WHAT TO DO: For this exercise, output the entries below exactly from the line that holds "In H:L52->D/L:A94->G, the" to the line that holds "L:A94->G with the", both ends included. No pictures belong in the copy.

*** RECORD SET ***

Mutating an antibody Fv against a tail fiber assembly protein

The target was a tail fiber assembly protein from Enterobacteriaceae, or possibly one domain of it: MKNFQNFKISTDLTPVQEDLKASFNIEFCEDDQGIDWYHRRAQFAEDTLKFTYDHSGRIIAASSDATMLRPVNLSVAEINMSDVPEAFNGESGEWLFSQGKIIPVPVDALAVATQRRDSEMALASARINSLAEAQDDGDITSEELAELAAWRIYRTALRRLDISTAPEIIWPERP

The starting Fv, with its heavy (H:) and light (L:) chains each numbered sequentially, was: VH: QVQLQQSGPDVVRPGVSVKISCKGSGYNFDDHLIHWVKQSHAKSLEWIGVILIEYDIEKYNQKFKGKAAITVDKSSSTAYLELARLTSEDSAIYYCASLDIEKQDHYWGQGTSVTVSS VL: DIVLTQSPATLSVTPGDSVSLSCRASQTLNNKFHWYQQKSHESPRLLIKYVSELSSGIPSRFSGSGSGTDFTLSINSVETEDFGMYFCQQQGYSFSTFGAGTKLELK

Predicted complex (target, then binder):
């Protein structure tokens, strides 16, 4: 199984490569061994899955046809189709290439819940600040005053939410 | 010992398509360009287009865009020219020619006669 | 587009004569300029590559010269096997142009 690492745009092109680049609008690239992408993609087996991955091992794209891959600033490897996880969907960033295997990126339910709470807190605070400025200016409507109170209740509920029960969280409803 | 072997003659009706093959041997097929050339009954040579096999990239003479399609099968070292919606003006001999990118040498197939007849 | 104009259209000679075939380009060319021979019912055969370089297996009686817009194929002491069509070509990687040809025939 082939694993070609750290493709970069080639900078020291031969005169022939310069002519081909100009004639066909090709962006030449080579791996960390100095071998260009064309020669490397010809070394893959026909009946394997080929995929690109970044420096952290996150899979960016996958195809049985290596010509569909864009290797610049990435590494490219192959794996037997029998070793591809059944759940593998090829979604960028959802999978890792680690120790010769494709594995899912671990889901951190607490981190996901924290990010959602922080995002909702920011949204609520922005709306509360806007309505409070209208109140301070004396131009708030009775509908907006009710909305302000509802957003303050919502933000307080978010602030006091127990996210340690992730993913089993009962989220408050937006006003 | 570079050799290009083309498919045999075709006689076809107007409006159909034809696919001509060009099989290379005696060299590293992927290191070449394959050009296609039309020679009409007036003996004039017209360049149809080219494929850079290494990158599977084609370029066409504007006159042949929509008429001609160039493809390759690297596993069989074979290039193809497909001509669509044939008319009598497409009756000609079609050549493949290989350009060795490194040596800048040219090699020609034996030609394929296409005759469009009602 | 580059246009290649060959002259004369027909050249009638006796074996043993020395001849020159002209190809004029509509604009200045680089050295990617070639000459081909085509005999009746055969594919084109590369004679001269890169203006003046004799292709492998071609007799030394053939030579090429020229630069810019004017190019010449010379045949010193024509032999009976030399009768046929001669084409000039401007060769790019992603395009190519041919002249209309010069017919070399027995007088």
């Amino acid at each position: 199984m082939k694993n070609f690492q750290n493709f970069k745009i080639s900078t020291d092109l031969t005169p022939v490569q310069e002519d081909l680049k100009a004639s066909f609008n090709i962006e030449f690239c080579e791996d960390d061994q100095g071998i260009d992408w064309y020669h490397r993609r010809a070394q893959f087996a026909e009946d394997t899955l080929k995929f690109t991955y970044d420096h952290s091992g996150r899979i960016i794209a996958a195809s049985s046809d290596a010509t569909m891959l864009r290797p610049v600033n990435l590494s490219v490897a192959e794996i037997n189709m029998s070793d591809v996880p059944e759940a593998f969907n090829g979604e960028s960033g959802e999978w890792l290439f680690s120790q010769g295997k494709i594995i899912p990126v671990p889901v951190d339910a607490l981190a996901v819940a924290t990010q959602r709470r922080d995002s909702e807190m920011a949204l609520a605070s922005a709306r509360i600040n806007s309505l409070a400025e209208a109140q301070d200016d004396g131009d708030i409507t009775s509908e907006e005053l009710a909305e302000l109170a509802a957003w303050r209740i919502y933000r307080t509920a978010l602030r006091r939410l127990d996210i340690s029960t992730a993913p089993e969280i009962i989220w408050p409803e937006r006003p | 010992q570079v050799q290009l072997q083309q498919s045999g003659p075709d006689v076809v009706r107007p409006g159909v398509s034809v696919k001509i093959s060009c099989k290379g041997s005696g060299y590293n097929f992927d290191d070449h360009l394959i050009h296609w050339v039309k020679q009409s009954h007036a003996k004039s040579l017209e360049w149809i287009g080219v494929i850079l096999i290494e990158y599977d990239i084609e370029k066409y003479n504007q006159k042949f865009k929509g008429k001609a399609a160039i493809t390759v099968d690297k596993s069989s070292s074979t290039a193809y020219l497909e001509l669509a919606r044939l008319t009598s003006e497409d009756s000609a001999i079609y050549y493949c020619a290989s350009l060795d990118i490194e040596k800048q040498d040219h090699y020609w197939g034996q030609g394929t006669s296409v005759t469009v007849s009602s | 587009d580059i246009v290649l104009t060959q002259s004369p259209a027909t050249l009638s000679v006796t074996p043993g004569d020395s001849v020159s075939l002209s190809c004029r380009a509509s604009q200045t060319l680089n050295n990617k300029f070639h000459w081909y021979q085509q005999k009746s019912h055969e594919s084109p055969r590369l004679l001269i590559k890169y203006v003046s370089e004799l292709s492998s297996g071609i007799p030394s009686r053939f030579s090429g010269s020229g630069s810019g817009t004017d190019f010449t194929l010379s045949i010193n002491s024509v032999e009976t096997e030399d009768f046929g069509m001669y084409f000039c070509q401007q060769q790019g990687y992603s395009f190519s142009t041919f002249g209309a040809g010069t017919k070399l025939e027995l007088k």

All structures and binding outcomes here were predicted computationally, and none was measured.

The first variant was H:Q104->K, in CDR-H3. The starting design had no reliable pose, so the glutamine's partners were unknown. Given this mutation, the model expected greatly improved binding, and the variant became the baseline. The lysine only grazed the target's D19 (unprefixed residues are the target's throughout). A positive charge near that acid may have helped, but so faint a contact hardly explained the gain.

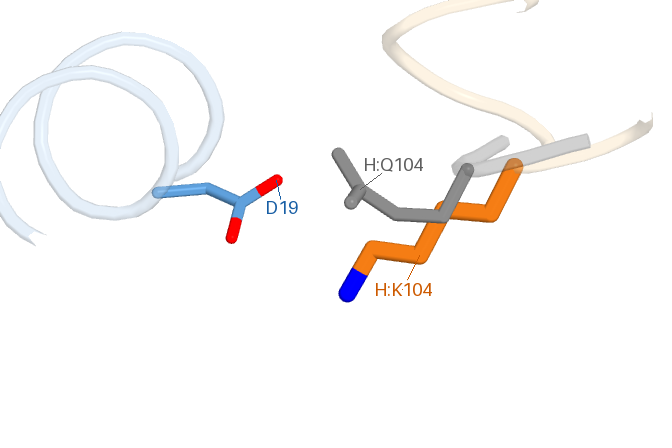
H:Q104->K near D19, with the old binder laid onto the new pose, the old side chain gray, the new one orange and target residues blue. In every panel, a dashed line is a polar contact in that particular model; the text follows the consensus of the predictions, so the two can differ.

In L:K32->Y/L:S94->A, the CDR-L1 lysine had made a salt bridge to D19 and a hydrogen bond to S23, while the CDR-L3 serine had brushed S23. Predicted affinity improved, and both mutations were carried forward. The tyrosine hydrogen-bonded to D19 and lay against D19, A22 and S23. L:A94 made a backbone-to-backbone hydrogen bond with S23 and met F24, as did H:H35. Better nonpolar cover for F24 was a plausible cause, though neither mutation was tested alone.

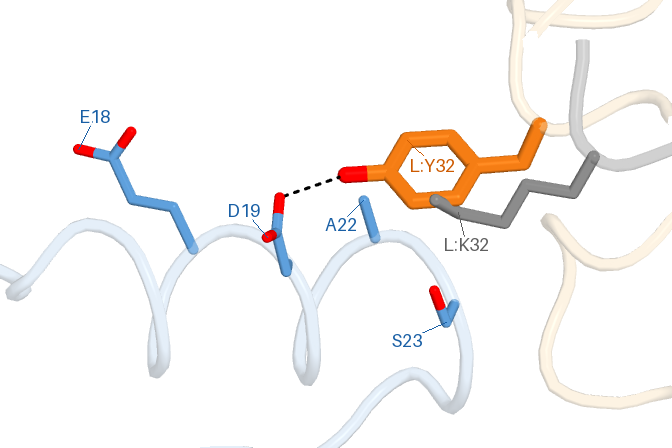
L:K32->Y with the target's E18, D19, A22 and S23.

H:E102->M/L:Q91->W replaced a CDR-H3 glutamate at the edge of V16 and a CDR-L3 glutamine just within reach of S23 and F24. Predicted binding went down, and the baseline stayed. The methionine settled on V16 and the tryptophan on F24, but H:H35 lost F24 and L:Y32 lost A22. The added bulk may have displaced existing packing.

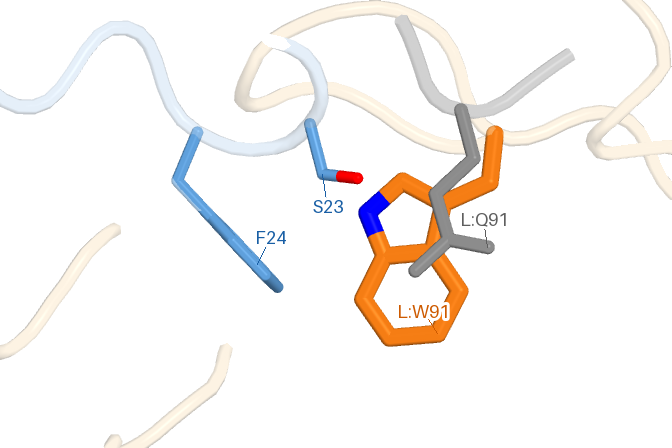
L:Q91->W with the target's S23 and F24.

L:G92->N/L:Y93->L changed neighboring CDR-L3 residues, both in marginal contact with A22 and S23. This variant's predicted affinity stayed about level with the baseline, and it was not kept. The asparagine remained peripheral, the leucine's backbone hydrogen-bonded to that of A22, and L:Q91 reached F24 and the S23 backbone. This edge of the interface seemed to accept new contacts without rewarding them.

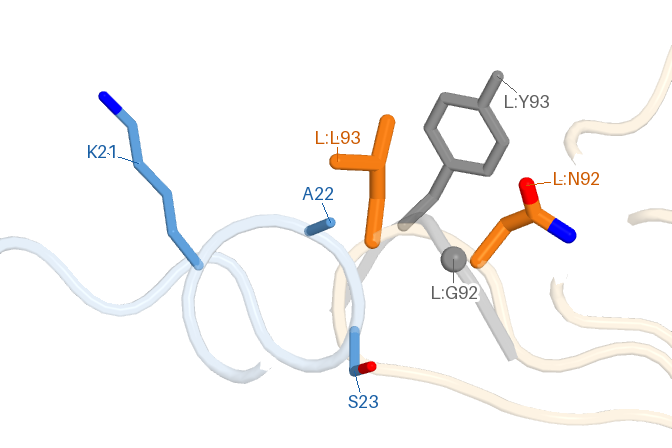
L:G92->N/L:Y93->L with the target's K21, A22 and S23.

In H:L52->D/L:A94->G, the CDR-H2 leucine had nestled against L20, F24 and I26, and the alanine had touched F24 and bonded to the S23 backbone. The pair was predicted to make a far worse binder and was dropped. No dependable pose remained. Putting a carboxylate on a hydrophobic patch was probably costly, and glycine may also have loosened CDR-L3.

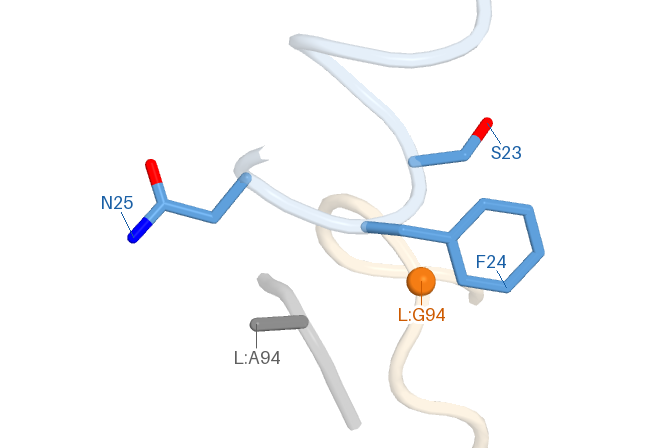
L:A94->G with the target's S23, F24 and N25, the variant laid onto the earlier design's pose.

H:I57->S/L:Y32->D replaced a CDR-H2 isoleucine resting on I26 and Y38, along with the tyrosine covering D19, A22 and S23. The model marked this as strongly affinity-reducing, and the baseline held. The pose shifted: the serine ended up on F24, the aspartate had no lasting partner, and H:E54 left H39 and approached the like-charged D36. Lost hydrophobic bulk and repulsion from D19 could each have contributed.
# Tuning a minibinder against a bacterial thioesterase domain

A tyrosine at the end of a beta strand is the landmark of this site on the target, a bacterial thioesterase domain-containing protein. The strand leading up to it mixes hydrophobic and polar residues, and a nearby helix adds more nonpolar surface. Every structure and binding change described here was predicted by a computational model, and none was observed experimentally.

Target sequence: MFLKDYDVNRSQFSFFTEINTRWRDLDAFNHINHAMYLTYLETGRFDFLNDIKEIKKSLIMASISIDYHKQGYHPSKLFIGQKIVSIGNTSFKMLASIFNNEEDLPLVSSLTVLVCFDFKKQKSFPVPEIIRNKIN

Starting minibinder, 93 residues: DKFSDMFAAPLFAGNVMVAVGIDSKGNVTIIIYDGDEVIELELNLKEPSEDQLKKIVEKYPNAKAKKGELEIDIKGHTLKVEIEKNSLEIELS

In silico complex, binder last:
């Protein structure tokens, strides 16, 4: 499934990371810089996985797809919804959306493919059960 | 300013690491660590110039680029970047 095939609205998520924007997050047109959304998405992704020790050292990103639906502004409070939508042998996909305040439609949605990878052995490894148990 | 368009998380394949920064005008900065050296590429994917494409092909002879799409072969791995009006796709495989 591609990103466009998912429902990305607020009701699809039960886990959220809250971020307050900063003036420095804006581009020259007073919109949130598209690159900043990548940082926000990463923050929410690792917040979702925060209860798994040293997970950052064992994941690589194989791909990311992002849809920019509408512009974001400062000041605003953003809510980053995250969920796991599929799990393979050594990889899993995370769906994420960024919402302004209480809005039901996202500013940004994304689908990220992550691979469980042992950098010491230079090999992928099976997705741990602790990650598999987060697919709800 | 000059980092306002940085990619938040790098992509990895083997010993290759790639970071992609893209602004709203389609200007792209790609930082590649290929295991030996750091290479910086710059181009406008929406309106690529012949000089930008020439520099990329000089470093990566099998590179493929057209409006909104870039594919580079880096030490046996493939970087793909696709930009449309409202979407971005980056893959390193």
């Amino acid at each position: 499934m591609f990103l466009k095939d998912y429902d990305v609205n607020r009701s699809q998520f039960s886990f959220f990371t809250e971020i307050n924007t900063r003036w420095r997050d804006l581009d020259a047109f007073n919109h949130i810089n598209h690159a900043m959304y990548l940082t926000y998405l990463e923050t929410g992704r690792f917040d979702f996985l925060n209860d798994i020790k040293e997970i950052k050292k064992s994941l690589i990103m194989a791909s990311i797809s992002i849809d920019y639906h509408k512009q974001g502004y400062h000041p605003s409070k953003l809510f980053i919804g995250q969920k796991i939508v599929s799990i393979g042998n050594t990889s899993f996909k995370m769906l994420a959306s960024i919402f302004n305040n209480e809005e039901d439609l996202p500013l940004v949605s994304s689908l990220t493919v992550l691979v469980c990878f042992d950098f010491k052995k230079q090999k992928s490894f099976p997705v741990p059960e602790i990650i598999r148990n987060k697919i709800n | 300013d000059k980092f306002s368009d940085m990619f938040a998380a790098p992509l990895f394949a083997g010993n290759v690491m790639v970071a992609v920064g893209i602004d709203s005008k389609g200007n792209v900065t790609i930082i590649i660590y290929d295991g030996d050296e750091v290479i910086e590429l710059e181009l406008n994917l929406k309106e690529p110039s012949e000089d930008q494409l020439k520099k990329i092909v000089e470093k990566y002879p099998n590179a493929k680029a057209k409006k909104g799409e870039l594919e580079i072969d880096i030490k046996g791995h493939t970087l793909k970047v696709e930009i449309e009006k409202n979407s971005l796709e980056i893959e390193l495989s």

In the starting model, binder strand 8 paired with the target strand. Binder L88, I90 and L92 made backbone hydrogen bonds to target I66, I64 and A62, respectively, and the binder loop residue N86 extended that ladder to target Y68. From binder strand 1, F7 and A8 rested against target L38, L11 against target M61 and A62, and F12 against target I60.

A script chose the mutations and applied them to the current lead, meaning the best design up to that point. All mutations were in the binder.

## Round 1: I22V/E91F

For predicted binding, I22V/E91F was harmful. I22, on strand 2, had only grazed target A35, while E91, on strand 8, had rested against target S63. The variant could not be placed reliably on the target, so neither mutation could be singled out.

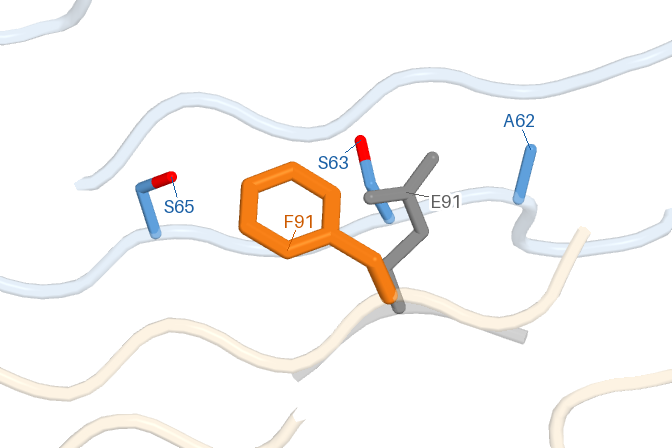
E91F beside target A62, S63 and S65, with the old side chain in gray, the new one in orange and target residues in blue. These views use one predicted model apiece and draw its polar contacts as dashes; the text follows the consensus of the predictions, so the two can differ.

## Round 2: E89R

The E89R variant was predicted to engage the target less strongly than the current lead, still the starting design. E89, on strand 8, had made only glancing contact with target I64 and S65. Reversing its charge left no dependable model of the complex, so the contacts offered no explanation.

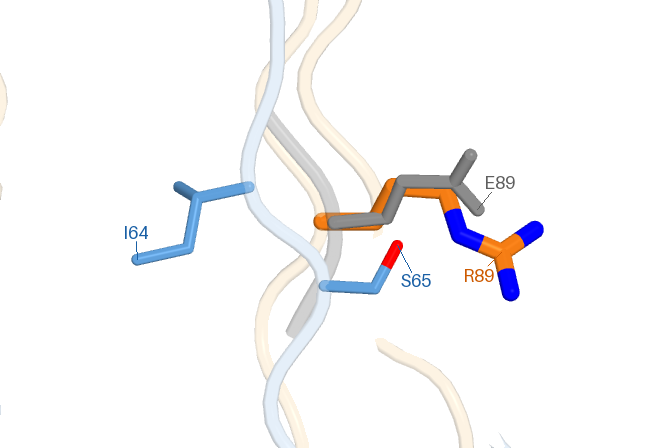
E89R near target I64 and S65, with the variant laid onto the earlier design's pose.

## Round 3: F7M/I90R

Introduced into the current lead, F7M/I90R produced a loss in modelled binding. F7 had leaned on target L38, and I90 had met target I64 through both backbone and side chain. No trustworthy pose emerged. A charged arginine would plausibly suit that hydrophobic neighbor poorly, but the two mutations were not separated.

***

SOLUTION TO THE PROBLEM:
In H:L52->D/L:A94->G, the CDR-H2 leucine had nestled against L20, F24 and I26, and the alanine had touched F24 and bonded to the S23 backbone. The pair was predicted to make a far worse binder and was dropped. No dependable pose remained. Putting a carboxylate on a hydrophobic patch was probably costly, and glycine may also have loosened CDR-L3.

L:A94->G with the target's S23, F24 and N25, the variant laid onto the earlier design's pose.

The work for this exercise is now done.